Beatnik built a team of composers to write polyphonic ringtones for Nokia, while Nokia's own sound manager Jarkko Ylikoski also built a sound team based in Finland. While Beatnik had recommended that Nokia utilized the RMF format to give ringtones a richer, more realistic sound, Nokia only intended to support standard file formats and had planned to remove the code to make RMFs playable, but ultimately overlooked this on their Symbian phones. As a result, the sound quality was considered tinny, and Dolby and his team were privately embarrassed about it; he feared that people would blame him for the "global ringtone plague". Dolby stepped down from his CEO position in 2002, feeling that most of the ringtones being sold were "cheesy-sounding" and that Beatnik's business was no longer interesting to him.
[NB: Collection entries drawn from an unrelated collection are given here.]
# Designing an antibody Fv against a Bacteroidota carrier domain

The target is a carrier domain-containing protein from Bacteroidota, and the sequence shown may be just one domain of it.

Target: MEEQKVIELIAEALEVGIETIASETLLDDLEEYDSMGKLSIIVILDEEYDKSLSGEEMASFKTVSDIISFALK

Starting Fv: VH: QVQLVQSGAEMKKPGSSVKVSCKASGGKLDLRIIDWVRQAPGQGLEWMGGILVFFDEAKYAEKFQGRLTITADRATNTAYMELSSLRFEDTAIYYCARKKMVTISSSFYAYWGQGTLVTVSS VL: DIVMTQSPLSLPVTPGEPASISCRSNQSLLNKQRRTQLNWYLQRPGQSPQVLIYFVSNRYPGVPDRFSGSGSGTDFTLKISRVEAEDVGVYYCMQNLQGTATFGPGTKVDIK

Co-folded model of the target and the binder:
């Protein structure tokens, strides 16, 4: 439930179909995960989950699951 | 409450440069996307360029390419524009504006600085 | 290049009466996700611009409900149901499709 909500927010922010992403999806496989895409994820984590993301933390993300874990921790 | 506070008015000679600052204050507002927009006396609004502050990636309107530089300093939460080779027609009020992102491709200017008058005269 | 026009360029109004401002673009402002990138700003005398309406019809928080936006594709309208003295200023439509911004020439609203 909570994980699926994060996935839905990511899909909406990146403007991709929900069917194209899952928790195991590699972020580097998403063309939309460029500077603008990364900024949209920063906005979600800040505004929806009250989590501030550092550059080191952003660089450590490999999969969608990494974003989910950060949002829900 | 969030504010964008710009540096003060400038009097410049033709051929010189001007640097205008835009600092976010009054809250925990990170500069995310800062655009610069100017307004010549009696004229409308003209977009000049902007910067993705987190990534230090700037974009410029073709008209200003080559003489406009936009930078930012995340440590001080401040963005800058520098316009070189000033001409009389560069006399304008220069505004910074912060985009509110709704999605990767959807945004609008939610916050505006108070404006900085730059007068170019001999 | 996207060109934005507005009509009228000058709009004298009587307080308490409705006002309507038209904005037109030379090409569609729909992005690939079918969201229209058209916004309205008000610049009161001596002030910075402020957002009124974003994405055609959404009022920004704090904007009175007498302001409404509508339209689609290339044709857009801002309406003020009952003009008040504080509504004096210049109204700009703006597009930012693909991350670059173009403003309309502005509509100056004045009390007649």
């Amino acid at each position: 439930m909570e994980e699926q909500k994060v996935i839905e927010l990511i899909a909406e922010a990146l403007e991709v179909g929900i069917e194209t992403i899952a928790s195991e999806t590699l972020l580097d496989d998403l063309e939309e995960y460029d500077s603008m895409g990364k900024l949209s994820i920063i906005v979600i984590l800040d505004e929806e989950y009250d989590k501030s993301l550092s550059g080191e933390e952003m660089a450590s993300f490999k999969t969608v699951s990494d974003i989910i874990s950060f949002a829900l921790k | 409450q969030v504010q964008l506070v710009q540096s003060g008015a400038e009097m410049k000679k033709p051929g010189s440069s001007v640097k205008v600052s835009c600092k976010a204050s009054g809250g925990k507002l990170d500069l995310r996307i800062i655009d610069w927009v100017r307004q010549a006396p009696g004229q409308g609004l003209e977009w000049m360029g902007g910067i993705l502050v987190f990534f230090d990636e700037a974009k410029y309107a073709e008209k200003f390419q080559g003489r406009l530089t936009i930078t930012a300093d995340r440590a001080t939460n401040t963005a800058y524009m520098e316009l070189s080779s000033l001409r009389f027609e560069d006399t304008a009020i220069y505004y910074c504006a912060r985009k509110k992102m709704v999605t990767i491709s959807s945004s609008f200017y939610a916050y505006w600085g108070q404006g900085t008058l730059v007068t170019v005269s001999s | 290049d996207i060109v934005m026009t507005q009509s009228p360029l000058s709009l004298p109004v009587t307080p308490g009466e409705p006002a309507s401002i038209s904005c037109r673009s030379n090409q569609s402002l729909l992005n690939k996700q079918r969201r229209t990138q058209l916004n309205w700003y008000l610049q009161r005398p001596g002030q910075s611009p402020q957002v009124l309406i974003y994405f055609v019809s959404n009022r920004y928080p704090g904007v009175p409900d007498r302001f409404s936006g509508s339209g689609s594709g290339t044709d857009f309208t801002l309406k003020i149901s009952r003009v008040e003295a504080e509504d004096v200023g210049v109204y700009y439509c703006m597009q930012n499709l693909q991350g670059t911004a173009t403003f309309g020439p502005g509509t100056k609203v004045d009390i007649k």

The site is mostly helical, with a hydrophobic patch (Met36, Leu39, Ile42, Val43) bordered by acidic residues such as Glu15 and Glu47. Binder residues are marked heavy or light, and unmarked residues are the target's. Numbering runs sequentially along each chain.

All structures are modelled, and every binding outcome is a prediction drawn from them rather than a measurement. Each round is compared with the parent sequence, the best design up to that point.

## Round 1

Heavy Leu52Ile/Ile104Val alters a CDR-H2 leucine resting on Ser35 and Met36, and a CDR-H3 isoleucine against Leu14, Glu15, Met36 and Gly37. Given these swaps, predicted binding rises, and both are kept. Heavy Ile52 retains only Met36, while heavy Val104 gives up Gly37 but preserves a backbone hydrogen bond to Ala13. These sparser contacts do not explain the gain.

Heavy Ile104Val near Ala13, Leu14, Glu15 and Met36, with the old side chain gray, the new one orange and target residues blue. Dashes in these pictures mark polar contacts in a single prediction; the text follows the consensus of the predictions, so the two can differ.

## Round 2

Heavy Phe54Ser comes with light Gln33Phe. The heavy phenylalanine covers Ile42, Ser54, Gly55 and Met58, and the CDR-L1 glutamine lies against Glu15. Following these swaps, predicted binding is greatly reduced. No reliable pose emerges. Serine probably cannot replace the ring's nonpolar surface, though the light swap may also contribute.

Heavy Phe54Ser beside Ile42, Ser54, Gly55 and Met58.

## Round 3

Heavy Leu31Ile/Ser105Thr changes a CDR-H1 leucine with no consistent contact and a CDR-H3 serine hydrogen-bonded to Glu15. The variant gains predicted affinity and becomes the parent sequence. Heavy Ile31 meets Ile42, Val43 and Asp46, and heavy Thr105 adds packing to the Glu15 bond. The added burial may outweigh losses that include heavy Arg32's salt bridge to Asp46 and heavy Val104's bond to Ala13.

Don Millers replaced him as the CEO although he remained on the company's board. Later in 2002 he formed a company named Retro Ringtones with software developer Till Toenschoff, which offered ringtones in bulk to businesses, in both MIDI and RMF formats. After the company ended business in 2005, he returned to pursuing his music career.

Brian Salter, who had left Beatnik in 1998 but continued to have a close working relationship with the company and its clients, converted several Headspace Music Library tracks into the SMAF format in 2001, to be used as polyphonic ringtones within Japan, where phones largely used Yamaha's MA series of sound chips rather than Beatnik's software-based miniBAE. He also created sound banks used on phones with miniBAE, aiming for a high-quality output within limited technical specifications, as well as composing original ringtones for Nokia.

In 2002, Beatnik launched a rewritten version of BAE named mobileBAE. This uses the more standard Extensible Music Format (XMF), as opposed to the proprietary RMF format used in earlier versions. By 2005, the company reported that BAE had been shipped in over 250 million phones.

Throughout the 2000s, polyphonic ringtones gradually lost popularity in favor of truetone ringtones in streamed formats, as a result of phones having increased memory. Beatnik ended business in December 2009, and dissolved in November 2011. Steve Hales, who co-developed the Beatnik Audio Engine following the acquisition of his company Igor's Software Laboratories, opensourced miniBAE in 2010, with permission from the company. It was initially released on Google Project Hosting and moved to GitHub in 2011.